JAMA 100 Years Ago Section Editor: Jennifer Reiling, Assistant Editor.

JAMA. 2001;285(11):1410. doi:10.1001/jama.285.11.1410

The industry with which the study of carcinoma is being pursued raises the hope that we shall before long be made familiar with its causative agent and be thereby provided likewise with the means for its prevention and possibly also for its cure. The attainment of these objects is especially to be desired, inasmuch as carcinoma is one fortunately of a gradually lessening number of diseases in the face of whose treatment the physician stands almost hopeless and helpless. It is true that early and adequate surgical removal will in a gratifying proportion of cases be attended with permanent cure, but only time can then bring assurance that all morbid tissue and cells have been removed and that metastasis has not already occurred and recurrence or even re-development will not take place.
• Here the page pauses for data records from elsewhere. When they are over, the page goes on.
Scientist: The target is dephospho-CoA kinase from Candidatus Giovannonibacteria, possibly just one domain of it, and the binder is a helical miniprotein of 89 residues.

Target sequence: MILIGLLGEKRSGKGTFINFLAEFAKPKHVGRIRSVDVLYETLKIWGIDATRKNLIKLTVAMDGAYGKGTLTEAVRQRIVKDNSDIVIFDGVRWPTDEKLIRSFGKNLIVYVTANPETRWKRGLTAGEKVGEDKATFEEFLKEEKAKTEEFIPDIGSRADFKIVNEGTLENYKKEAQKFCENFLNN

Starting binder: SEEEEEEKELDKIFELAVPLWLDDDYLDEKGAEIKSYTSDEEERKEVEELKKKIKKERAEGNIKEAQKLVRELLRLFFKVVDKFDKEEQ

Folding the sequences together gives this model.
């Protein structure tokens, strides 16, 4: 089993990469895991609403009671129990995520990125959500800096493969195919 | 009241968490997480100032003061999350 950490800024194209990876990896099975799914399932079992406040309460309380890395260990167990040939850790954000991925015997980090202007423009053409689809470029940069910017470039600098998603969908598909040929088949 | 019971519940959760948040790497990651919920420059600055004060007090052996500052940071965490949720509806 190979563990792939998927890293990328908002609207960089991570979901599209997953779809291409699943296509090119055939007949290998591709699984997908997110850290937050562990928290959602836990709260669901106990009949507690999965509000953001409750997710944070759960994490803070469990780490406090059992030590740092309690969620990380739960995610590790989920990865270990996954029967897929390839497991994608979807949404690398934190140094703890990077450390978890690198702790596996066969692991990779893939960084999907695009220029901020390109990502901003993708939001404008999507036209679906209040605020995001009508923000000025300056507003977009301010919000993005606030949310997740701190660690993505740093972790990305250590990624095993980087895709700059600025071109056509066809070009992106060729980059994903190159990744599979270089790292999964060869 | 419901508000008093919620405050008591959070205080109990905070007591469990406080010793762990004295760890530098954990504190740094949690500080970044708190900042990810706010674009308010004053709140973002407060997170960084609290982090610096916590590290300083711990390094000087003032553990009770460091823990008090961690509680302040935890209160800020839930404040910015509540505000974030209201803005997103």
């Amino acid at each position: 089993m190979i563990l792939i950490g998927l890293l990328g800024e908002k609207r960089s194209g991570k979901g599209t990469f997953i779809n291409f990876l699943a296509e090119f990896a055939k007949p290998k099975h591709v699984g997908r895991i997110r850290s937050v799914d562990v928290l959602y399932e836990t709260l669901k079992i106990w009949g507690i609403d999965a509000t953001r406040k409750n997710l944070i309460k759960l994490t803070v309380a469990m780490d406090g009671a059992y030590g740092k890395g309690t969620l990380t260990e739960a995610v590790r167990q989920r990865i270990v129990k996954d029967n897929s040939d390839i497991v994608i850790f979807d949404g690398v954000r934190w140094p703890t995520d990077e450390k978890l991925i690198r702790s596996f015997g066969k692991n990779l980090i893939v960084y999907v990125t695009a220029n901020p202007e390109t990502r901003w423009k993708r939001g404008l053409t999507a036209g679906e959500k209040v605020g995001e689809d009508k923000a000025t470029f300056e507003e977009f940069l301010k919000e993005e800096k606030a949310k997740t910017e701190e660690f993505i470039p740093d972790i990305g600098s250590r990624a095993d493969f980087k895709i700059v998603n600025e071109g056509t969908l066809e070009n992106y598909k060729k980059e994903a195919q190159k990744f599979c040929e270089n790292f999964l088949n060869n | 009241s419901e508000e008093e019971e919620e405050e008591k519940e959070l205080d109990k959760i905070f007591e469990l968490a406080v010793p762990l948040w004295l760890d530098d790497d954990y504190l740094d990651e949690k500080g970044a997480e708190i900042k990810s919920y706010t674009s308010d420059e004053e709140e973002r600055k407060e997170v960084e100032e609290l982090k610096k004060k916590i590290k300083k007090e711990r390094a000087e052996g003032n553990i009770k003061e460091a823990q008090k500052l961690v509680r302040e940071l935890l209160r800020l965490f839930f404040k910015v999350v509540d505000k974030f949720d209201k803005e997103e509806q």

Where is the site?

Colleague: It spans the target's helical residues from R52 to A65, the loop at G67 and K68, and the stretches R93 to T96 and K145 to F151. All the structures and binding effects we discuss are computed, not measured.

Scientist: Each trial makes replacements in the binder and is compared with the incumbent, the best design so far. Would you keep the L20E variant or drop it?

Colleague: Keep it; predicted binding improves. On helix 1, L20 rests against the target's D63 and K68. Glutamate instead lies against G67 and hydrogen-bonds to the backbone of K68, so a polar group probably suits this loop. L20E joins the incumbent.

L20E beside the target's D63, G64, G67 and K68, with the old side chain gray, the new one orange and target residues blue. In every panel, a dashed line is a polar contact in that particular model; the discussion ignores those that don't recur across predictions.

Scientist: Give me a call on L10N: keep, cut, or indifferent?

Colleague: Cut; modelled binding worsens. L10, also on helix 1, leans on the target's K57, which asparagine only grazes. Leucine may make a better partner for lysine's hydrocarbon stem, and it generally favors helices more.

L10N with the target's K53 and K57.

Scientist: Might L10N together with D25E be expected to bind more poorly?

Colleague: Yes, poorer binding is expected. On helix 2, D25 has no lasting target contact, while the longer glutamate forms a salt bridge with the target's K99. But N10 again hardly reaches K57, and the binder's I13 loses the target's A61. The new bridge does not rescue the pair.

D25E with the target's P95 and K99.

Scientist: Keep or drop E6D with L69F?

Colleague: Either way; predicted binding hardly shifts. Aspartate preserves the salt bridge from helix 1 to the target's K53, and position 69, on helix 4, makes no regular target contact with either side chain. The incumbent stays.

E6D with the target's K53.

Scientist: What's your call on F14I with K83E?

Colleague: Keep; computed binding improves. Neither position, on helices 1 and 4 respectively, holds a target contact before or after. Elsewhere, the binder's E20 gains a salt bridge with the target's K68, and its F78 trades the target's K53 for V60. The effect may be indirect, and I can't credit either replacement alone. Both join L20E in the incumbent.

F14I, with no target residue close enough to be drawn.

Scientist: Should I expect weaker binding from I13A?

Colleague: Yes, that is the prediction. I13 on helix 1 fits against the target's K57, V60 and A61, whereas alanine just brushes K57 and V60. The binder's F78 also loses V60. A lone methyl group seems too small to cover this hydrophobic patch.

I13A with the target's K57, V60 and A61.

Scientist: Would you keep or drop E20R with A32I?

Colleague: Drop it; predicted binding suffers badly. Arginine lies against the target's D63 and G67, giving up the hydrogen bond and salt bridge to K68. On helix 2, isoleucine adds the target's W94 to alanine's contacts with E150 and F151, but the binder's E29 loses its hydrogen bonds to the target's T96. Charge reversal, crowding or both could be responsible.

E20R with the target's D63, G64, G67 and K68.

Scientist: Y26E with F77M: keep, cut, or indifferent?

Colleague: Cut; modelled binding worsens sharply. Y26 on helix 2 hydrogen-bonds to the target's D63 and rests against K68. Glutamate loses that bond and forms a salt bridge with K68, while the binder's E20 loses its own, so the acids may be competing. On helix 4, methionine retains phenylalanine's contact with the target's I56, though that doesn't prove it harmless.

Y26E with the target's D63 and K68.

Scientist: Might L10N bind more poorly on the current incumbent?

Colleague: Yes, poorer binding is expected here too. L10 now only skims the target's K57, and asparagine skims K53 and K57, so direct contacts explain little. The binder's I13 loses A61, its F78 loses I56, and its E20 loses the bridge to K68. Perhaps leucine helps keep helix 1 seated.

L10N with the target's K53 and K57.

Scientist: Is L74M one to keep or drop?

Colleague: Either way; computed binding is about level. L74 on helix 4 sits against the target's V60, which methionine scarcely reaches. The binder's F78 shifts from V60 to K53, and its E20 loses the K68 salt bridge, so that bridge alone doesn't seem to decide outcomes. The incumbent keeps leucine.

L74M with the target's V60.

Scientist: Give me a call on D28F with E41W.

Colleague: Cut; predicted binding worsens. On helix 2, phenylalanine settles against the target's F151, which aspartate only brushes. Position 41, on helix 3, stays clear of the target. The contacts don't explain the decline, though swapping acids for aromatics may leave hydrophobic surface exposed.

For these reasons any method of treatment, however startling and unusual that promises amelioration, if not cure, and does not unduly imperil the safety of the patient should receive respectful and considerate attention, especially if it emanate from a reputable source. A suggestion along these lines has recently been made by Mr. Cecil H. Leaf, assistant surgeon to the London Cancer Hospital1 with regard to treatment of cases of carcinoma of the breast that are unsuited for operation. He points out that with the exception of oöphorectomy, conjoined with the administration of thyroid extract, the measures heretofore employed have had little effect in checking the onward progress of the disease and that even by this means, although the growth may be temporarily arrested, no permanent good is effected, signs of renewed activity again becoming apparent after a time.